Tiga orang anak kecil, dua diantaranya perempuan sebaya dengan Arya Jamban, membalas tatapan penuh minat anak laki-laki itu.

“Mereka adalah anak-anak hamba, Tuan Putri Nilam Cahya,” ujar Manok Sabong kepada Nilam Cahya yang berjalan tepat di belakang Arya Jamban.

Mendengar ini Nilam Cahya terkejut, menatap takjub pada ketika anak itu.

“Mereka adalah Bejid Mannai, Dara Genuk, dan Dara Kanta’.” Manok Sabong menghela nafas panjang. “Mereka bertiga bukan satu-satunya anakku, Tuan Putri Nilam Cahya.”

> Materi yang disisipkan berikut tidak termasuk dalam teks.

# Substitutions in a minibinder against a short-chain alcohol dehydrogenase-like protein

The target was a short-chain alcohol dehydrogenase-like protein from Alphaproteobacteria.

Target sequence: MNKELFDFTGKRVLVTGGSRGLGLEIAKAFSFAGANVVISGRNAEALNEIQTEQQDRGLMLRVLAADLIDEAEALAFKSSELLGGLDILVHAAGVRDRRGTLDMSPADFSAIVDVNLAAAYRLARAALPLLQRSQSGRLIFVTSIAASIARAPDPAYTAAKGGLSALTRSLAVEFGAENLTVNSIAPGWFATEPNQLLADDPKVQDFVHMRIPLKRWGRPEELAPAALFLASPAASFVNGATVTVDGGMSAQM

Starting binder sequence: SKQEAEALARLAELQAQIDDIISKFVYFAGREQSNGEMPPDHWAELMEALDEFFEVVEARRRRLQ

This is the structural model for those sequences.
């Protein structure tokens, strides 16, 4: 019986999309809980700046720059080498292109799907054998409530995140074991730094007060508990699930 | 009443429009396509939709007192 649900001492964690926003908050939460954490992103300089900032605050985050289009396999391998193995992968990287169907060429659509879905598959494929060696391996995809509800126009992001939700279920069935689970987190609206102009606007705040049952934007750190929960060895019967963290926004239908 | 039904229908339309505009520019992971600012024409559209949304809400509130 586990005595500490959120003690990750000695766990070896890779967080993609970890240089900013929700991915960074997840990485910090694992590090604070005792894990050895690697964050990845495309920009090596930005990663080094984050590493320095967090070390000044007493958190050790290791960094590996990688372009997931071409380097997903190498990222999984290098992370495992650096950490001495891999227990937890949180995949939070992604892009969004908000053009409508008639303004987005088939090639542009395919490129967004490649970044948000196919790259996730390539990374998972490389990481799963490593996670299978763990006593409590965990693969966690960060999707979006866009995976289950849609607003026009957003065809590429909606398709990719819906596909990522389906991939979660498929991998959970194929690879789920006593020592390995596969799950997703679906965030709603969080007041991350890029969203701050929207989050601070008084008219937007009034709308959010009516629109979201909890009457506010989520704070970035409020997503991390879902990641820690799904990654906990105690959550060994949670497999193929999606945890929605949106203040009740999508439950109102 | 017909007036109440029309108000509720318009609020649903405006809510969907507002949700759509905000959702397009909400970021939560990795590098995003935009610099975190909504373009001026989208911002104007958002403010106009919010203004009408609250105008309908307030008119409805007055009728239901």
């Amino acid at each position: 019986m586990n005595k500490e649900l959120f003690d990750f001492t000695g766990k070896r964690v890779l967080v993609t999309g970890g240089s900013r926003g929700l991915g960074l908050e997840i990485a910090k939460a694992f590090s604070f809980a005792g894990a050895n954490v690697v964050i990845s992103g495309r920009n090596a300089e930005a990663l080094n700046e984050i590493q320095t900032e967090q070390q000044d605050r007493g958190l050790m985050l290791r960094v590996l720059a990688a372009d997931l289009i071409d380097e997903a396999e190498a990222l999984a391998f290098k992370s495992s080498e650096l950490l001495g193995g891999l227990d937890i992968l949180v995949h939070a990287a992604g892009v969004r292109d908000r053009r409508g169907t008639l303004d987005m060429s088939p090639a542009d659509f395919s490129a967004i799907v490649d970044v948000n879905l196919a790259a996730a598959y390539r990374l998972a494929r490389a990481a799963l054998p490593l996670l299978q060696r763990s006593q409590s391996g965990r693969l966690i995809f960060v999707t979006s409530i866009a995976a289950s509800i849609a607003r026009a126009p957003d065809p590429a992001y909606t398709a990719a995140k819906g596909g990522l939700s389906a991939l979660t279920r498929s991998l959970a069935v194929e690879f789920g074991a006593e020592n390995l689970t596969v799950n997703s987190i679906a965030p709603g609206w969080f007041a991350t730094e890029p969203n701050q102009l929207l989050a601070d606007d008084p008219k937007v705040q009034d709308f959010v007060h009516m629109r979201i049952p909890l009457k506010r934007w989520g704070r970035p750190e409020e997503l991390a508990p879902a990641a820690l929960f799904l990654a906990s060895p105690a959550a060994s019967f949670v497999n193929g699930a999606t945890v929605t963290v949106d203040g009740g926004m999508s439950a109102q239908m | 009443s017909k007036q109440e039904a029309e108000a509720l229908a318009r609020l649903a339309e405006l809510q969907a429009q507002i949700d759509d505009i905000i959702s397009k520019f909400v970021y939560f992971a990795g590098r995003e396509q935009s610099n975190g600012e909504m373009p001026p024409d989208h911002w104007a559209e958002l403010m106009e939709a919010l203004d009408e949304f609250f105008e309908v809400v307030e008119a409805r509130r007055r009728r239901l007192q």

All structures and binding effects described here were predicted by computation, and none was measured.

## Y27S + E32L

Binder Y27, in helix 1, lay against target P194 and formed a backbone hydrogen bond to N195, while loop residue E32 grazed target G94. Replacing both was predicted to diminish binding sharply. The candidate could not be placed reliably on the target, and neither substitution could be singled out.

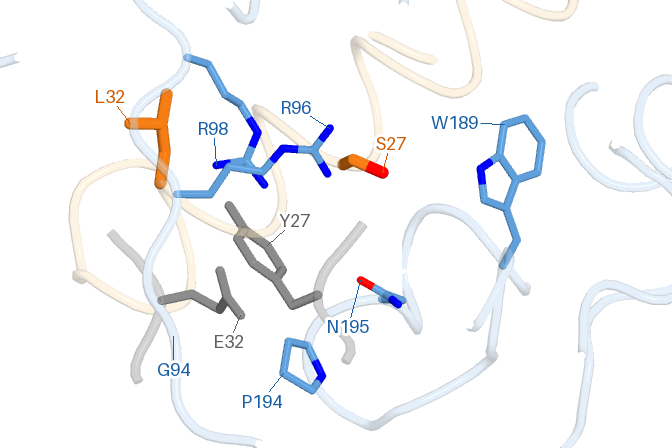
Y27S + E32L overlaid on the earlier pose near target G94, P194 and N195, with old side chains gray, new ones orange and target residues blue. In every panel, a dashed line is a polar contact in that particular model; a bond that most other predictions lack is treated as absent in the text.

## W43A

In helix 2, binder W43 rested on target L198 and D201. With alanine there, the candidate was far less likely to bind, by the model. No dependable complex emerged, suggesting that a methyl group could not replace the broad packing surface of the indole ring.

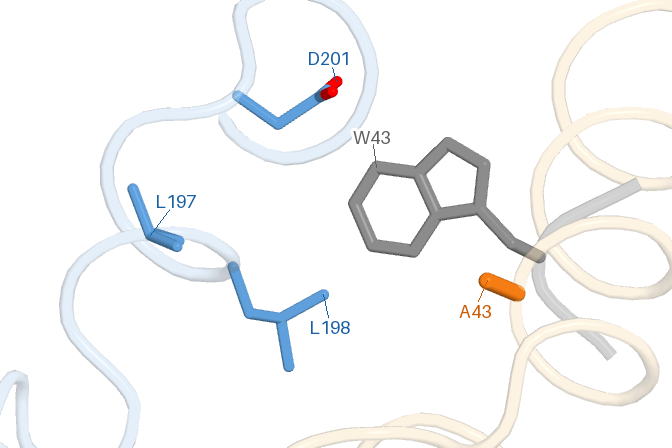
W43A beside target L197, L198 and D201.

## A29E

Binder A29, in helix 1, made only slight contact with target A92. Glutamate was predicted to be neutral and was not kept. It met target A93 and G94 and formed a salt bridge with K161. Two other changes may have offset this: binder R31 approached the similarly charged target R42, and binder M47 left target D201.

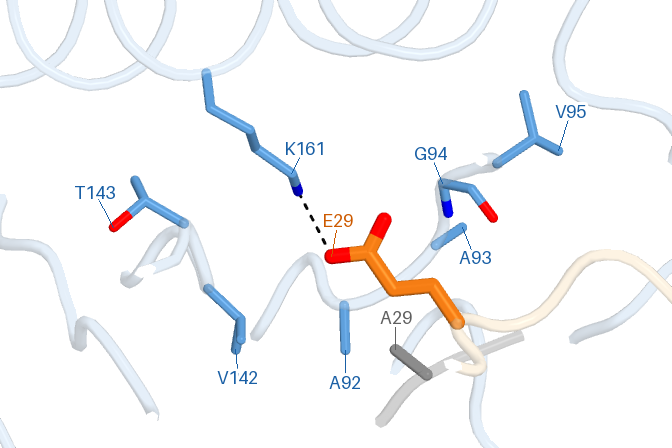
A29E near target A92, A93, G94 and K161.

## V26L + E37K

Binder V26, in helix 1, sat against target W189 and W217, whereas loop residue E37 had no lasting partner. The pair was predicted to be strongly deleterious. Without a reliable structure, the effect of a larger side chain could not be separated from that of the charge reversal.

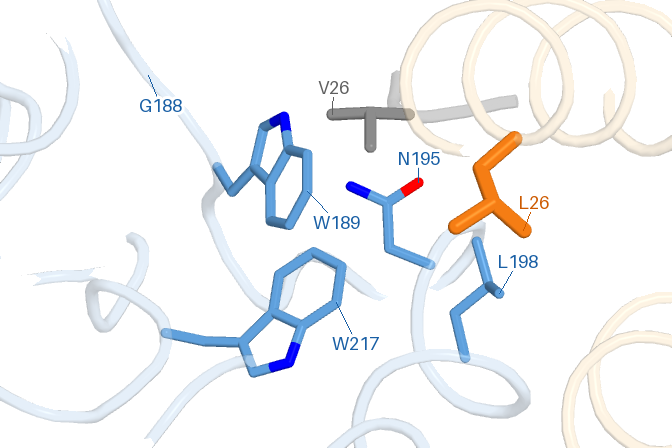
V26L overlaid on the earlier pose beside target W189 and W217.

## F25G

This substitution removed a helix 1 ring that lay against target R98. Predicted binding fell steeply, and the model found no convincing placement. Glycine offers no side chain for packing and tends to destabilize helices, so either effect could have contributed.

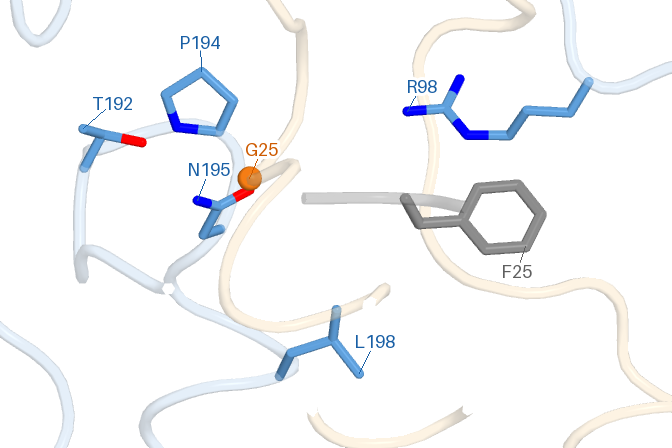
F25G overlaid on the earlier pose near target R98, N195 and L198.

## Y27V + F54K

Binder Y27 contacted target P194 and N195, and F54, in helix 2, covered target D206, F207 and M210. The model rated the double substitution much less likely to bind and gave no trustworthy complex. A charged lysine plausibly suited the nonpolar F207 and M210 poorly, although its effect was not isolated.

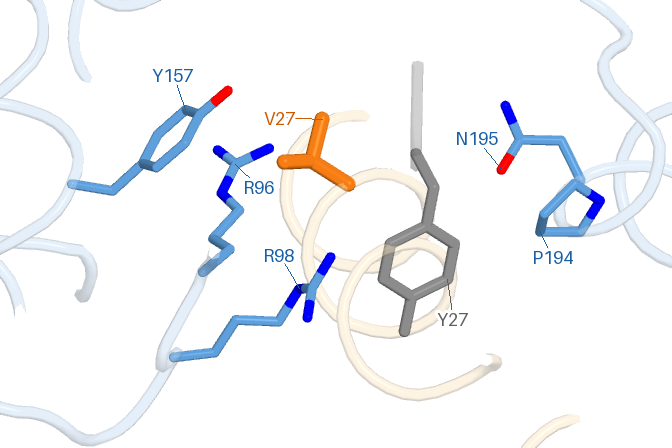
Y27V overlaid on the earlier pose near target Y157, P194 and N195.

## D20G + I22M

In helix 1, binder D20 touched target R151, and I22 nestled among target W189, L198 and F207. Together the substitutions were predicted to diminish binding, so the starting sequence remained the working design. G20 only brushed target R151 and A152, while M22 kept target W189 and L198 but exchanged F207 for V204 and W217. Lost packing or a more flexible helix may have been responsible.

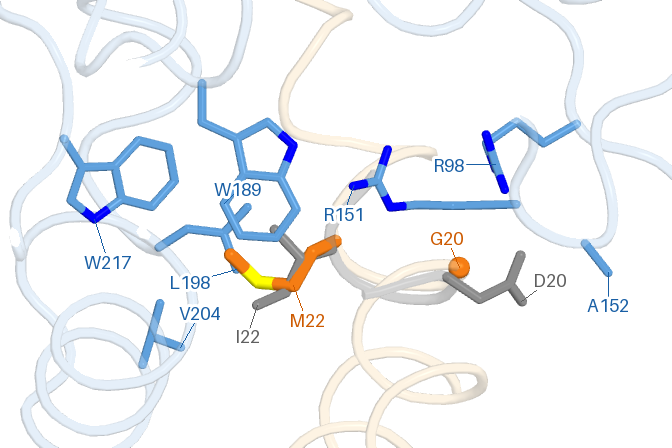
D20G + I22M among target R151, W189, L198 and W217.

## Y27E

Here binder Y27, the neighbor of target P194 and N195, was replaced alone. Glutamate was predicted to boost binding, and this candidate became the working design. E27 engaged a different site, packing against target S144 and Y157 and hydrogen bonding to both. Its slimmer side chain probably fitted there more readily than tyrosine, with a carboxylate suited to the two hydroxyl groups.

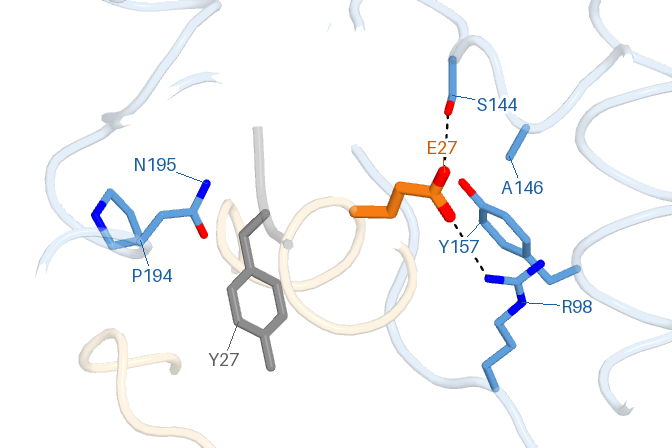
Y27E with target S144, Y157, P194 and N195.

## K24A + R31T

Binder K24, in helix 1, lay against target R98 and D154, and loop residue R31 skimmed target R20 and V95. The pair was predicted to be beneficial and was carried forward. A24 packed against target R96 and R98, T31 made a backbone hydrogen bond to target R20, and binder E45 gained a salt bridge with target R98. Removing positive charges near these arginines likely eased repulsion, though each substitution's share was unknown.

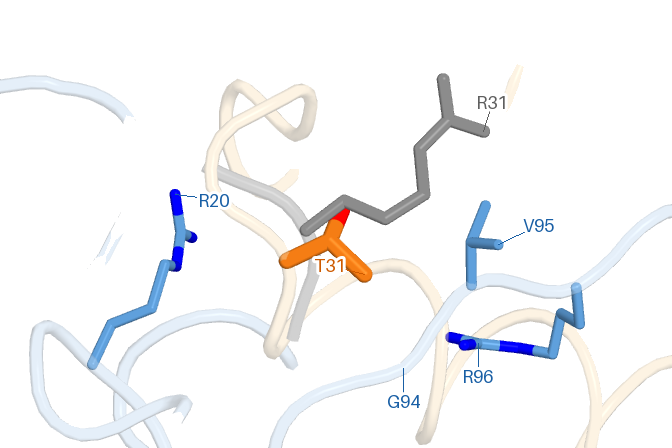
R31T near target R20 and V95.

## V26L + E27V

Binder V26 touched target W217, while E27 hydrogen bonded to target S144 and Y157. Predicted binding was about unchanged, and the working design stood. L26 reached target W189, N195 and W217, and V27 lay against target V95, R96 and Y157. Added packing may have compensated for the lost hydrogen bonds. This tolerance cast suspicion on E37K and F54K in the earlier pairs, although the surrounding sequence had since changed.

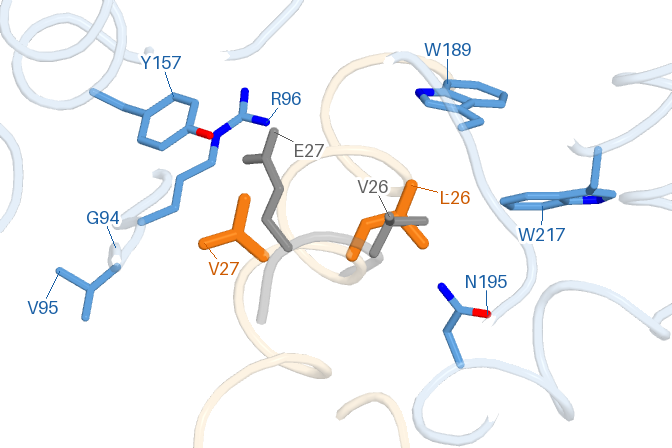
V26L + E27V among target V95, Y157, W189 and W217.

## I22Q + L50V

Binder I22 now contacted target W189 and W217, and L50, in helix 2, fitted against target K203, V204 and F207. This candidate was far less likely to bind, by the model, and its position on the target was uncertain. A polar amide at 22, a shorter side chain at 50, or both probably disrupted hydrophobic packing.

Berceritalah Manok Sabong sepadat nan selengkap mungkin mengenai kisah hidupnya sehingga bisa berada di wilayah ini. Dalam perjalanan lengkung takdirnya, Pukat Mengawang dan beberapa warga perempuan berhasil ditemukan bersembunyi di tengah hutan dari kejaran pasukan musuh. Perasaan haru pecah membahana. Macan Uwi’ menemukan kembali adik perempuannya, Manok Sabong pun menemukan kembali istrinya. Namun, di saat yang sama, kesedihan tak terperi ikut membahana mengetahui bahwa putra sulung mereka, Puyang Gana sang pemberani dan gagah perkasa, telah tewas, sedangkan anak-anak mereka yang lain tak diketahui dimana rimbanya.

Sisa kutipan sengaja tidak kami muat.